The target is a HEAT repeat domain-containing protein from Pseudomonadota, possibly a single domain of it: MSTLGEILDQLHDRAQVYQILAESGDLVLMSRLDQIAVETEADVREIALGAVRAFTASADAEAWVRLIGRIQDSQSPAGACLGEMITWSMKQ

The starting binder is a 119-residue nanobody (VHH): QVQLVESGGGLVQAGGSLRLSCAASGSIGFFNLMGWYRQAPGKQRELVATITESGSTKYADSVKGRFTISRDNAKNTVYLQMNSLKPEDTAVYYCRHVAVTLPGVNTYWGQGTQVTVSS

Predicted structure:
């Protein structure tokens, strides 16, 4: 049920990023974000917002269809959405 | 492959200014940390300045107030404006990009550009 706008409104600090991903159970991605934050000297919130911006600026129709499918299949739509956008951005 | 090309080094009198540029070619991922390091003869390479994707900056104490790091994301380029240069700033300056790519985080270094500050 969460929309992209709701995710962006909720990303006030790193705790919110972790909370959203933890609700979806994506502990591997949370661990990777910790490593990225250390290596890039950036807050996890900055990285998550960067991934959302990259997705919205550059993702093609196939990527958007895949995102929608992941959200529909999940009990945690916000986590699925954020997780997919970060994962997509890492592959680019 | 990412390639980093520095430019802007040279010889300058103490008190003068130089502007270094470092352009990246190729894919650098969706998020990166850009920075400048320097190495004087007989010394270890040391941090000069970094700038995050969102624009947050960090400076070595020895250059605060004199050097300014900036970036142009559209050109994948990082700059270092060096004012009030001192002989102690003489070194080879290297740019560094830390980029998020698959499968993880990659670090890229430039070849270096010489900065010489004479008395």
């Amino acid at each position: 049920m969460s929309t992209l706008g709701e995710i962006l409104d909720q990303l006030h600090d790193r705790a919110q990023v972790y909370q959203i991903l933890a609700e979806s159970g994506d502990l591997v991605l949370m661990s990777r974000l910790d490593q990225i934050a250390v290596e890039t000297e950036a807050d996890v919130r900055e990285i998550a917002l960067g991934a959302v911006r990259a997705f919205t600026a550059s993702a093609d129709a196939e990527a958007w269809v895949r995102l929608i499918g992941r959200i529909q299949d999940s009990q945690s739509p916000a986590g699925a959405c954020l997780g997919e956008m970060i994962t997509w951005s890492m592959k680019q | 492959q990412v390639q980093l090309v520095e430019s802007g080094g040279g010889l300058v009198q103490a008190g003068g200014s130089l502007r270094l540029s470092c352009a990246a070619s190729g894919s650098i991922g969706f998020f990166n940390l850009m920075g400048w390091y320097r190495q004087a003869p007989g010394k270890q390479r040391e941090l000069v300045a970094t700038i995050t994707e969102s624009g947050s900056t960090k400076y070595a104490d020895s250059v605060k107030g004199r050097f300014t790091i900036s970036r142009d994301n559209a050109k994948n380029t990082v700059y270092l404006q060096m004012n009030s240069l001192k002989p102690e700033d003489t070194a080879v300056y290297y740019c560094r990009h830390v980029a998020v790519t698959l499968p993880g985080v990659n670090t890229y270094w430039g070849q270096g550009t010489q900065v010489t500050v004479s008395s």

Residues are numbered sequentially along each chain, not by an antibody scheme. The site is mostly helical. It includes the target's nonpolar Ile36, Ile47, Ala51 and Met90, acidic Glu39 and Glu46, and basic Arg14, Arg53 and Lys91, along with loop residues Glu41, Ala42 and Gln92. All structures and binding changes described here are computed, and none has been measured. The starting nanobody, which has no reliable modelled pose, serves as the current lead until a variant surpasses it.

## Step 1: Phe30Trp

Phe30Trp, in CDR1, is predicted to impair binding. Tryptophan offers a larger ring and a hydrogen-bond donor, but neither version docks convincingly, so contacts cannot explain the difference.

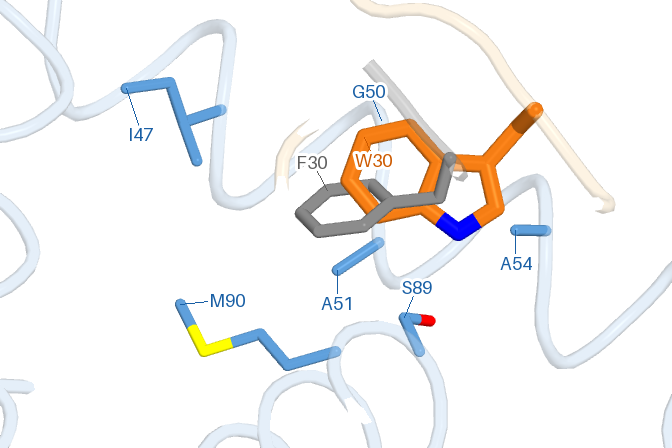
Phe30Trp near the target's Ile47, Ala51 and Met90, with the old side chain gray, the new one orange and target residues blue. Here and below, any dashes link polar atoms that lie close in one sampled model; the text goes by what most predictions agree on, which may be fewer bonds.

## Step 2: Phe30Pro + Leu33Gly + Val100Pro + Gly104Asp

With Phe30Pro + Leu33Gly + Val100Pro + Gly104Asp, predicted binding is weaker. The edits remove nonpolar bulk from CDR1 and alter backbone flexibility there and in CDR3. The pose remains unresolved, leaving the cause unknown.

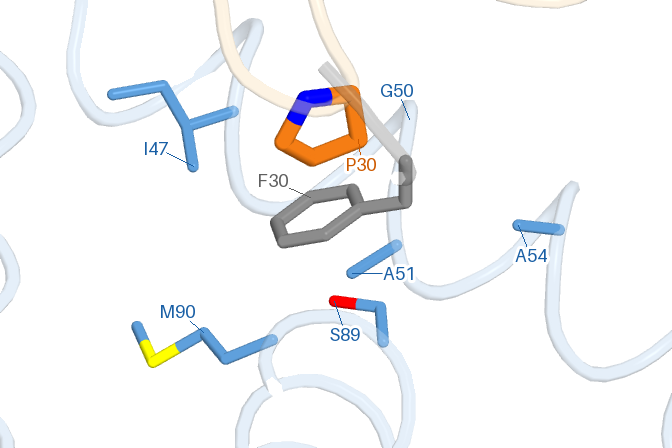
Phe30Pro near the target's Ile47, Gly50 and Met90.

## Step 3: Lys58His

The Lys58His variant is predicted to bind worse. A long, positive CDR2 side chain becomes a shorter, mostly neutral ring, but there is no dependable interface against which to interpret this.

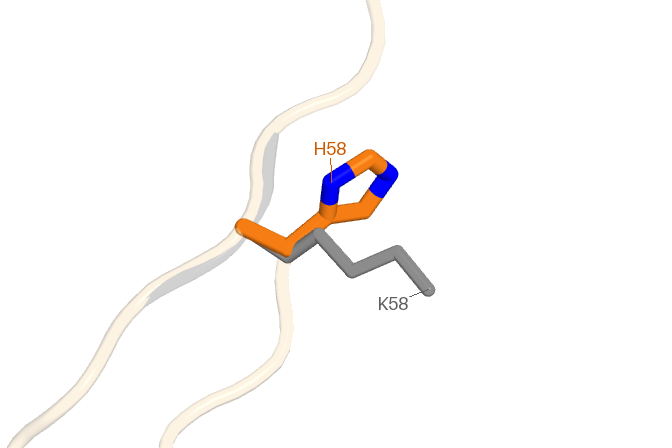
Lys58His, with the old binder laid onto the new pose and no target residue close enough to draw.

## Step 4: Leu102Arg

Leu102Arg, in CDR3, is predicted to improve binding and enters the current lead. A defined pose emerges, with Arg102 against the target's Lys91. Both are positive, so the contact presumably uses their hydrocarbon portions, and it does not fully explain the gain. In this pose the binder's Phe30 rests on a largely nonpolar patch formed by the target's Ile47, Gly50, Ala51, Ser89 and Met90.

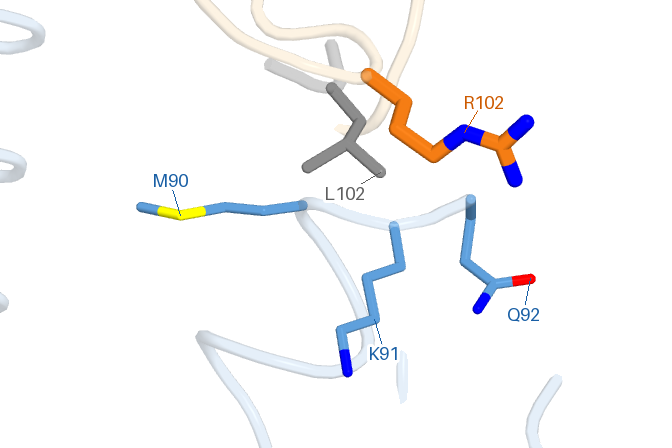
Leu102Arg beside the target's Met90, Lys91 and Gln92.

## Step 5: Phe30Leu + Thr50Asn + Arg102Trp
──────
If a line in the material contains the word "Step", copy that line.

Task response>
## Step 1: Phe30Trp
## Step 2: Phe30Pro + Leu33Gly + Val100Pro + Gly104Asp
## Step 3: Lys58His
## Step 4: Leu102Arg
## Step 5: Phe30Leu + Thr50Asn + Arg102Trp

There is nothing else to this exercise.